The excitement is that we’re seeing now and you’ve heard the reports, we haven't seen the hard data yet for it, but for hormone receptor positive disease the mainstay has been assaults on the hormone receptor pathway through Tamoxifen, through aromatase inhibitors and through Faslodex all going after that single pathway. But we now know from some of the work that’s been supported from this program that there are other pathways that can influence resistance. And a recent clinical trial—this has been reported in the press although not the data—it’s only been reported in the press because it—the trial contained—the company has material information that they have to release by SEC regulations. But there is a significant result when you combine therapeutics that will approach the PI3 kinase pathway simultaneously with the ER pathway. That will be presented later this year. I can tell you the results are very impressive in terms of the magnitude of the difference. It’ll no longer be the incremental differences.
In the HER2 positive sub-type a new therapeutic called TDM1 is enormously effective and equally effective to Trastuzumab, perhaps better. There will be updated results on that trial presented later this year, but the most important thing is not only are you supposed to look for improvements in efficacy, certainly we want that; but the safety profile is enormously different. Alopecia is almost-nil; cytopenias don’t occur with this drug. The fatigue, the lassitude that attends all of our chemotherapy-based regimens is gone with this drug in the large clinical trial that’s been reported to date. This needs to be moved as quickly as possible into a focused targeted small and rational clinical trial. That needs to happen as well.
For the triple negative population, there is no question that the synthetic lethal approach has good scientific hypotheses and rational. Now we need to use good PARP inhibitors and an appropriate selected patient population to identify what groups of the triple negatives really benefit from that approach.

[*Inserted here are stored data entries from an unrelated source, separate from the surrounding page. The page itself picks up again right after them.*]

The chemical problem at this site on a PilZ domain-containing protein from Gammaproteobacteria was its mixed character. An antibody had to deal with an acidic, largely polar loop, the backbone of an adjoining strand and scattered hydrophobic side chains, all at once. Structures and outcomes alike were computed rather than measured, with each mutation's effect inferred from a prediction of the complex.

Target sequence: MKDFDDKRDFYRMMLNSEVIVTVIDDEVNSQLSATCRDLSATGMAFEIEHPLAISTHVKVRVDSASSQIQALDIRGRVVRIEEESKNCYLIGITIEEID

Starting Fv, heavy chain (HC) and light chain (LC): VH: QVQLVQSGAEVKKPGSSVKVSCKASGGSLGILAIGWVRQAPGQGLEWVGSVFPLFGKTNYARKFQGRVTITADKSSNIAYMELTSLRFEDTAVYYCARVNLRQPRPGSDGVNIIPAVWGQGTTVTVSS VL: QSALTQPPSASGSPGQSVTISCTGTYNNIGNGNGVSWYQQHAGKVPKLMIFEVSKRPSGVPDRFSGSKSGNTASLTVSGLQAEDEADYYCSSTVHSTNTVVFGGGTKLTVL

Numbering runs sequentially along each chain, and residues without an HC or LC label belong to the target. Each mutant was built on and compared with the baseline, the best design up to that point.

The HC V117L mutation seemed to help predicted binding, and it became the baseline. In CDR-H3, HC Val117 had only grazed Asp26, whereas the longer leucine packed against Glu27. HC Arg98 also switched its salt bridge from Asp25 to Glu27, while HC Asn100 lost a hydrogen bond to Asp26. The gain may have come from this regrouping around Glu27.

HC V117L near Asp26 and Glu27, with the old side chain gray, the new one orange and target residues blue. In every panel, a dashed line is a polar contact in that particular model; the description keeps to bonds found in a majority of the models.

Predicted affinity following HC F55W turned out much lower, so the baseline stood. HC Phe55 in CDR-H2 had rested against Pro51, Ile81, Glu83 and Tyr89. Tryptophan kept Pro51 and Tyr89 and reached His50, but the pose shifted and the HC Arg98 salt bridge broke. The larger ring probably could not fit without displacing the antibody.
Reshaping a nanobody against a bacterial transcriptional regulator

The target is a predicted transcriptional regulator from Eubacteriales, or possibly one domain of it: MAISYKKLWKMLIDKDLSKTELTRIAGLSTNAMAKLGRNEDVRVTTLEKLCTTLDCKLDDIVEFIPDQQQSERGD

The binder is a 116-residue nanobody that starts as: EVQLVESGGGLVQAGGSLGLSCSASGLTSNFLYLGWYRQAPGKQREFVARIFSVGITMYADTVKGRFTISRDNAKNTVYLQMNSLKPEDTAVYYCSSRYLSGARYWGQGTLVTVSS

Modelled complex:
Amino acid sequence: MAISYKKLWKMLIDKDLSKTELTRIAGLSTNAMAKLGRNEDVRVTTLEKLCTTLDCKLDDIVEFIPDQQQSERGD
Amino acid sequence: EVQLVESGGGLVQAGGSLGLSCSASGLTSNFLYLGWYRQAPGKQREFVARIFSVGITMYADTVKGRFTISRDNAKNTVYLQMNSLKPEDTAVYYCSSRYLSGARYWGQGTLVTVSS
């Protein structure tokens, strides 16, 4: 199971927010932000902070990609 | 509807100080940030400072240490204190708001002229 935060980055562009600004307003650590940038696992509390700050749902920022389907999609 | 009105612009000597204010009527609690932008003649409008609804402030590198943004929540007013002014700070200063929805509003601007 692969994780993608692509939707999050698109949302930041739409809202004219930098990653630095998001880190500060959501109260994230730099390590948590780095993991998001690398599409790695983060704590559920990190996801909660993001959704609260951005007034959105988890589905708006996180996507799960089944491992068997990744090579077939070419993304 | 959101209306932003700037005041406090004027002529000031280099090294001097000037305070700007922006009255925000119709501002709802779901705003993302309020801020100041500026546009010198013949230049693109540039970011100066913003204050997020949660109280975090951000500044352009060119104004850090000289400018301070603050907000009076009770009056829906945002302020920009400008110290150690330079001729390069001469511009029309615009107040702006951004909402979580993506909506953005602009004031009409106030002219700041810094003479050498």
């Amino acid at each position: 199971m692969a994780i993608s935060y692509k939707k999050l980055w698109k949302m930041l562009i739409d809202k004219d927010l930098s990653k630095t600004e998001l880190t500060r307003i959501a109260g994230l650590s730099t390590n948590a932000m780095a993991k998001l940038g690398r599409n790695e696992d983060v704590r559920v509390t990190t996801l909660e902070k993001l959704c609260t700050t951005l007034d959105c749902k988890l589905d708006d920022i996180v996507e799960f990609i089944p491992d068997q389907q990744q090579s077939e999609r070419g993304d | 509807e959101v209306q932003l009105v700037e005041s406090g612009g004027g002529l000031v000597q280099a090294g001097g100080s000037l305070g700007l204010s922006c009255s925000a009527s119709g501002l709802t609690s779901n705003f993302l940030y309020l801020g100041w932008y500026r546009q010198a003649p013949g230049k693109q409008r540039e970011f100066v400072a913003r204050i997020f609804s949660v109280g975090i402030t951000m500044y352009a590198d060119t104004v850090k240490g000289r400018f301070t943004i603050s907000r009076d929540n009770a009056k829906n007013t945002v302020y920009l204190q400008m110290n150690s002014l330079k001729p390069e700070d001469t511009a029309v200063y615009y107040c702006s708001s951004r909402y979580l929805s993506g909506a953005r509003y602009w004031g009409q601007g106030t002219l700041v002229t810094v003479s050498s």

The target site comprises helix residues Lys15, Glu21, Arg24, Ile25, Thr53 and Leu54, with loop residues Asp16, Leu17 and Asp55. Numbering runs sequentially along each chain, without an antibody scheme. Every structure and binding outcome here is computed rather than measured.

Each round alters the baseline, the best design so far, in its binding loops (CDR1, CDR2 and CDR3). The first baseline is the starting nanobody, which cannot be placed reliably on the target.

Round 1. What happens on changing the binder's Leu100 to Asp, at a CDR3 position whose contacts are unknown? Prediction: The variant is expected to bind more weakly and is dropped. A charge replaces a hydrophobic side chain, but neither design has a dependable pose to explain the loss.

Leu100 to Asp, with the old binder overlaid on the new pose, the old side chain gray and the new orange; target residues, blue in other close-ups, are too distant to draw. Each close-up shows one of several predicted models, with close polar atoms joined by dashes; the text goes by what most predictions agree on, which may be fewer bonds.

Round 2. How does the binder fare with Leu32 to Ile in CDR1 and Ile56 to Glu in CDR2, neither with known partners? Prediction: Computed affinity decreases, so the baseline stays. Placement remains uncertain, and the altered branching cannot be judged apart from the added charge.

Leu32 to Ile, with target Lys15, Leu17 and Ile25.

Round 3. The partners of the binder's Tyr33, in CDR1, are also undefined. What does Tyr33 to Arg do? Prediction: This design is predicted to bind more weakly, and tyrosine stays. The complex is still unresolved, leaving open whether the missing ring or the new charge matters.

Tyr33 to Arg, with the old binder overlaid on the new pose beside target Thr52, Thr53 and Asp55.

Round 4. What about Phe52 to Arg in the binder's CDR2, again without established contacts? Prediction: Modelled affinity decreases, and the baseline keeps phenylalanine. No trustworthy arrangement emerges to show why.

All of that said, I think what you’ll see and I think you’ll see this in the coming 12 to 24 months, so I know it’s always a risk to make a prediction, but there will be dramatic changes in at least two if not all of these sub-types in terms of the outcome. And as we learn more, you’ll begin to see more and I think that you sticking with this program for the time that you have in such difficult—difficult times in terms of funding from the government you will have a return on your investment in the scientific community. That said, do not ever let up on the pressure you put on us to make meaningful differences in these diseases as opposed to incremental differences. Thank you.